The pseudogap behavior in the stoichiometric FeSe superconductor (Tc~9.4 K)

TL;DR

This study investigates the pseudogap behavior in stoichiometric FeSe superconductor, revealing pseudogap-like features at 110 K and sign changes near 30 K, contributing to understanding its electronic properties.

Contribution

It provides detailed resistivity, magnetic, and thermoelectric measurements showing pseudogap behavior in stoichiometric FeSe, a phenomenon previously observed mainly in cuprates.

Findings

Pseudogap-like behavior observed at T* = 110 K.

Sign change in Seebeck coefficient near 30 K.

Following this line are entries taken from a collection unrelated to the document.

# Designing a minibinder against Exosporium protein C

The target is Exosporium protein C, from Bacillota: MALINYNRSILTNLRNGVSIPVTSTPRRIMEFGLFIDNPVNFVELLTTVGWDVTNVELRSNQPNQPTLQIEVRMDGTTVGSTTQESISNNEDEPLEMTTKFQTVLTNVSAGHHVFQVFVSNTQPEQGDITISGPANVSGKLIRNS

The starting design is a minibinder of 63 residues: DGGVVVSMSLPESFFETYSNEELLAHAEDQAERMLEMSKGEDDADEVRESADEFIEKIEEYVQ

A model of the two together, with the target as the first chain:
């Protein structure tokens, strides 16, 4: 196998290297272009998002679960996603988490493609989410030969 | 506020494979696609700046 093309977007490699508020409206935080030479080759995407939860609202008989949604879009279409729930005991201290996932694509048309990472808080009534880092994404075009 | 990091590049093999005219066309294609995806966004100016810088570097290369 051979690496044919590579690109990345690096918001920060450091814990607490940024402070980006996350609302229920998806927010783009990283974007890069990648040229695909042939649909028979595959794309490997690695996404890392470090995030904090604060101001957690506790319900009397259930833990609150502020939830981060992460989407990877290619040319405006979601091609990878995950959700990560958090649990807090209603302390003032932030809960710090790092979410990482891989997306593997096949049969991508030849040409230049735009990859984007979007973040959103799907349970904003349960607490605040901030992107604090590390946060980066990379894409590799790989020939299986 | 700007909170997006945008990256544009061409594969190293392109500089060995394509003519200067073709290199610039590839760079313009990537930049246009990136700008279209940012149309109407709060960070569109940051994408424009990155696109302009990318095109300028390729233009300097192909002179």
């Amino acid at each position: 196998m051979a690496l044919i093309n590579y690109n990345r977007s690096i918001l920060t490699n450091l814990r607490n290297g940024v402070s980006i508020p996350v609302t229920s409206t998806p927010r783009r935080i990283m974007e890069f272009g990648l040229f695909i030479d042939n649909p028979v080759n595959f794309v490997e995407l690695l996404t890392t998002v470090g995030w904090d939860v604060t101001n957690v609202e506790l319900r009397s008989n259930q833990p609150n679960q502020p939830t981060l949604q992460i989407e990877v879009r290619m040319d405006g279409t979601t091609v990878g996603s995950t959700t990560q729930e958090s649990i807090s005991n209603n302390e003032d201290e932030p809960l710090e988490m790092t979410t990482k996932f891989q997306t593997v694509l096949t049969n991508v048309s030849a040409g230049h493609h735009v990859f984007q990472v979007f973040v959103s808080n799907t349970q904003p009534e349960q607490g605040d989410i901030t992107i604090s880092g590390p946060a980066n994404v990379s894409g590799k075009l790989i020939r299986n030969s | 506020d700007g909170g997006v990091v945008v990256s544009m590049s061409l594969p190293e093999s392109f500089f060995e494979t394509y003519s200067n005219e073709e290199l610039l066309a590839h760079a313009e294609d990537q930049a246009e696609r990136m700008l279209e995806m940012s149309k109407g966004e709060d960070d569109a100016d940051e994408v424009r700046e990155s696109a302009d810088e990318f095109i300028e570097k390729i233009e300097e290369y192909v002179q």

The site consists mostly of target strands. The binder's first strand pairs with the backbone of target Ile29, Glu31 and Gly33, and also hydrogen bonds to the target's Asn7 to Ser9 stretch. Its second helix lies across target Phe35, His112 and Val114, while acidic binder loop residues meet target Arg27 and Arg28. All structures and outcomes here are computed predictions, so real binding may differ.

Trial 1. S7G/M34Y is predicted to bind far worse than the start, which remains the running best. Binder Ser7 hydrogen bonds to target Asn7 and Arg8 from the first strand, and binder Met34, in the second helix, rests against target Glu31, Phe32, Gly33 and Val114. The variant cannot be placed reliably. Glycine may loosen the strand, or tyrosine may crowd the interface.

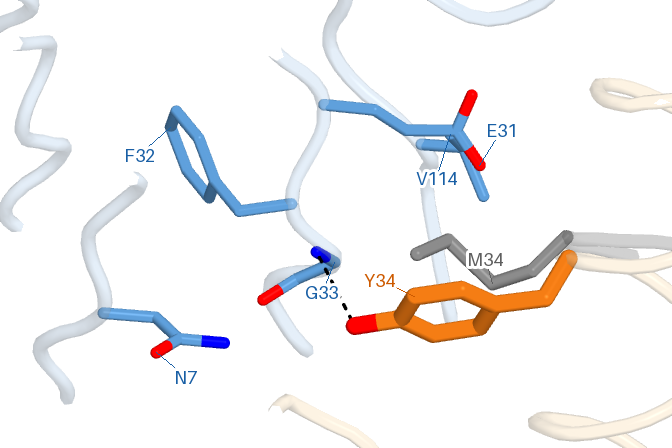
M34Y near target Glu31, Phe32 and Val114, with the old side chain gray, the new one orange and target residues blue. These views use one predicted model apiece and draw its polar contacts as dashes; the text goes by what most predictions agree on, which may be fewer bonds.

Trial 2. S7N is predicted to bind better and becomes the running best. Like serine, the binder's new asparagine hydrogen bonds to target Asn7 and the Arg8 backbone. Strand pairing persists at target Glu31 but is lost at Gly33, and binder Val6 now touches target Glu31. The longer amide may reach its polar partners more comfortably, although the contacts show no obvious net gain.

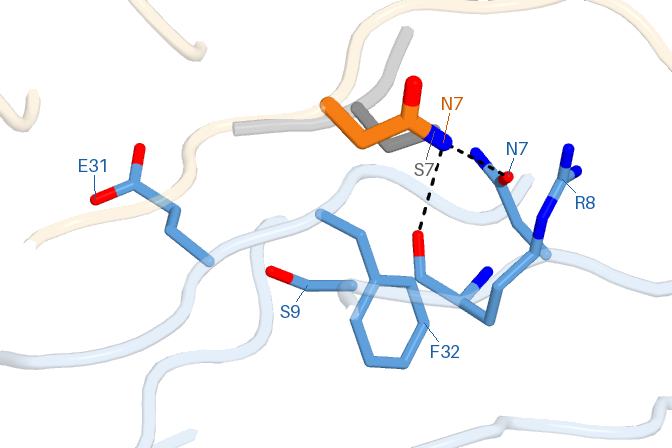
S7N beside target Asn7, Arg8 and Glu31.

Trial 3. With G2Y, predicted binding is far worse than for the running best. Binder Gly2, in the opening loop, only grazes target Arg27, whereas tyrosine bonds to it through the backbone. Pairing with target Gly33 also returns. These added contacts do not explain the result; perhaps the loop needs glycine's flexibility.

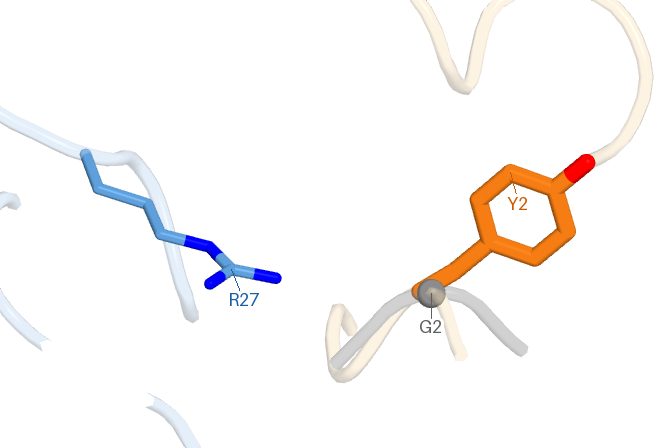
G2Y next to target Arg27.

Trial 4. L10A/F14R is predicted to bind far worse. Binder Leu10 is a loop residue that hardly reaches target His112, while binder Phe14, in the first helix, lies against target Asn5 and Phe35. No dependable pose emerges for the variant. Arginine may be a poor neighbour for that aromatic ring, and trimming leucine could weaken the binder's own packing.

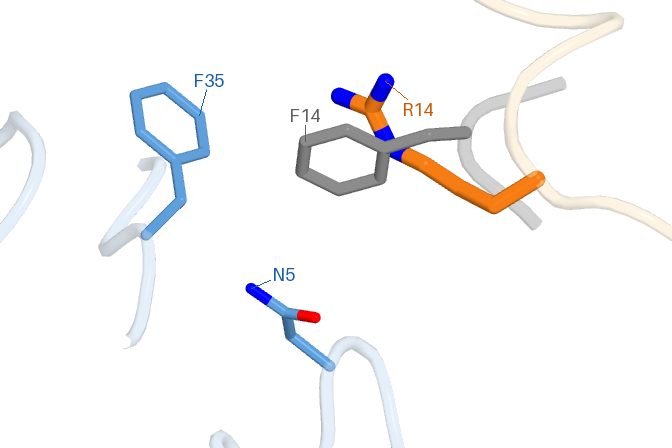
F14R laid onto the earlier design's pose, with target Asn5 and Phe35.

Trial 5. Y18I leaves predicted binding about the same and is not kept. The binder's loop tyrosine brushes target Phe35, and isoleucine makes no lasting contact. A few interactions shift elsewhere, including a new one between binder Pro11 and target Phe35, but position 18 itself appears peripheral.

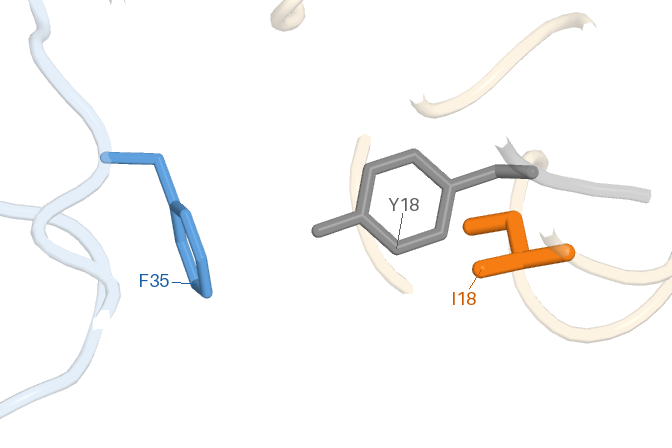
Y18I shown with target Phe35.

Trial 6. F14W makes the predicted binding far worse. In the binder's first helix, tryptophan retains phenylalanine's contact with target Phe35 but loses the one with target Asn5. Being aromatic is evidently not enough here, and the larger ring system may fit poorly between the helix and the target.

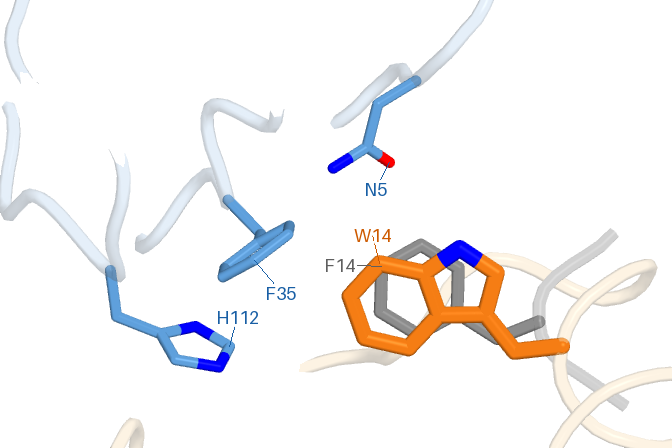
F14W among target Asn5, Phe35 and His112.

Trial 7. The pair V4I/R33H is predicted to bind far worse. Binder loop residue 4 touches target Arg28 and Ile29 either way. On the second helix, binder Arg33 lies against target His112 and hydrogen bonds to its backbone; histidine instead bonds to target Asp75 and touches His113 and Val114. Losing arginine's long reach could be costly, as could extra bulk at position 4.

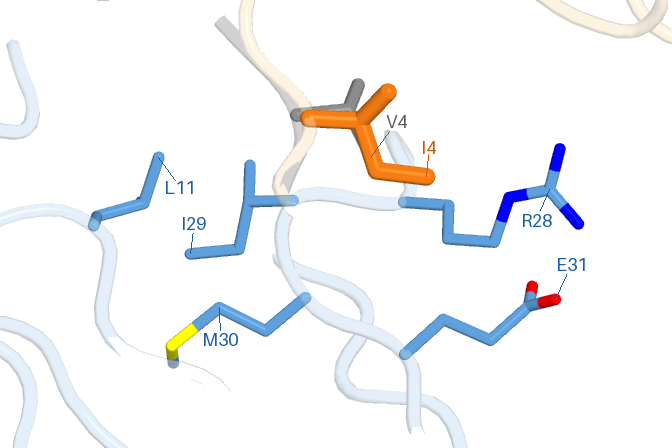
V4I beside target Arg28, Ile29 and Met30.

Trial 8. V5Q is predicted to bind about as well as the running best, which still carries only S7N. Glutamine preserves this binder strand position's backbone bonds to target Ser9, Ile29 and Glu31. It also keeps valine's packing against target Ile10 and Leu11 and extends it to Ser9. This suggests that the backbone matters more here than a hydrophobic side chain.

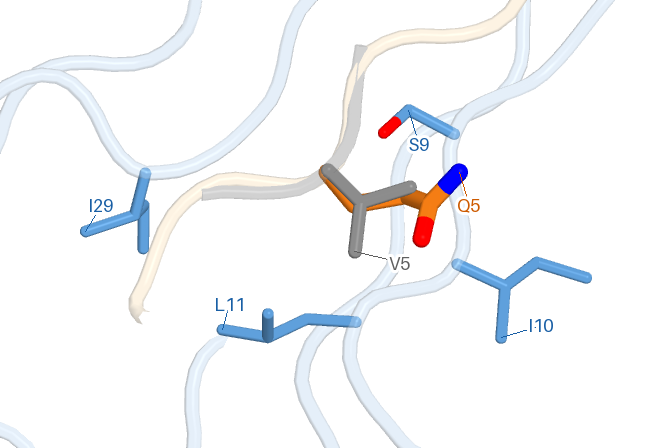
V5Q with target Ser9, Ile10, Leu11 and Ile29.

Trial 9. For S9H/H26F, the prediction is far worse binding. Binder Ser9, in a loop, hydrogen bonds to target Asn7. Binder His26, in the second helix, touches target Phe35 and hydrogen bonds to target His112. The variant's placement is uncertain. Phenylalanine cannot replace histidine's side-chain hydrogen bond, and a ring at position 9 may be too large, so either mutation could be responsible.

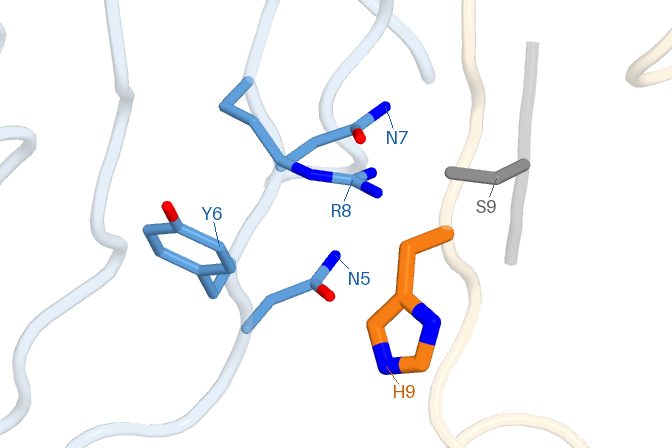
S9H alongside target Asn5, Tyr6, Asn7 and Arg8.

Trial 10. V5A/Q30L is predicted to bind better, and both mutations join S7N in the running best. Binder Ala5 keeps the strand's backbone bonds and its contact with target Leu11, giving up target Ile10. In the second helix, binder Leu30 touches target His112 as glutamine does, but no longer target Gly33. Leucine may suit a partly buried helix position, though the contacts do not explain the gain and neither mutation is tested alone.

Stoichiometric FeSe confirmed as a two-carrier superconductor.

Abstract

This paper reports the synthesis and superconducting behaviors of the tetragonal iron-chalcogenide superconductor FeSe. The electrical resistivity and magnetic moment measurements confirmed its superconductivity with a $T_c^{zero}$ and $T_c^{mag}$ at 9.4 K under ambient pressure. EPMA indicated the sample to have a stoichiometric Fe:Se ratio of 1:1 ($\pm$0.02). The Seebeck coefficient which was 12.3 $\mu$V/K at room temperature, changed to a negative value near 200 K, indicating it to be a two carriers material. Above $T_c$, the $\rho(T)$ curve revealed an 'S' shape. Hence $d\rho(T)/dT$, and $d^2\rho(T)/dT^2$ showed pseudogap-like behavior at $T^*$=110 K according to the resistivity curvature mapping (RCM) method for high $T_c$ cuprates. Moreover, the magnetoresistance $\rho_H(T)/\rho_{H=0}$ under a magnetic field and the Seebeck coefficient $S(T)$ revealed revealed pseudogap-like behavior near $T^*$. Interestingly, at the same temperature, 30 K, the sign of $S(T)$ and all signs of $d^2\rho(T)/dT^2$ changed from negative to positive above $T_c$.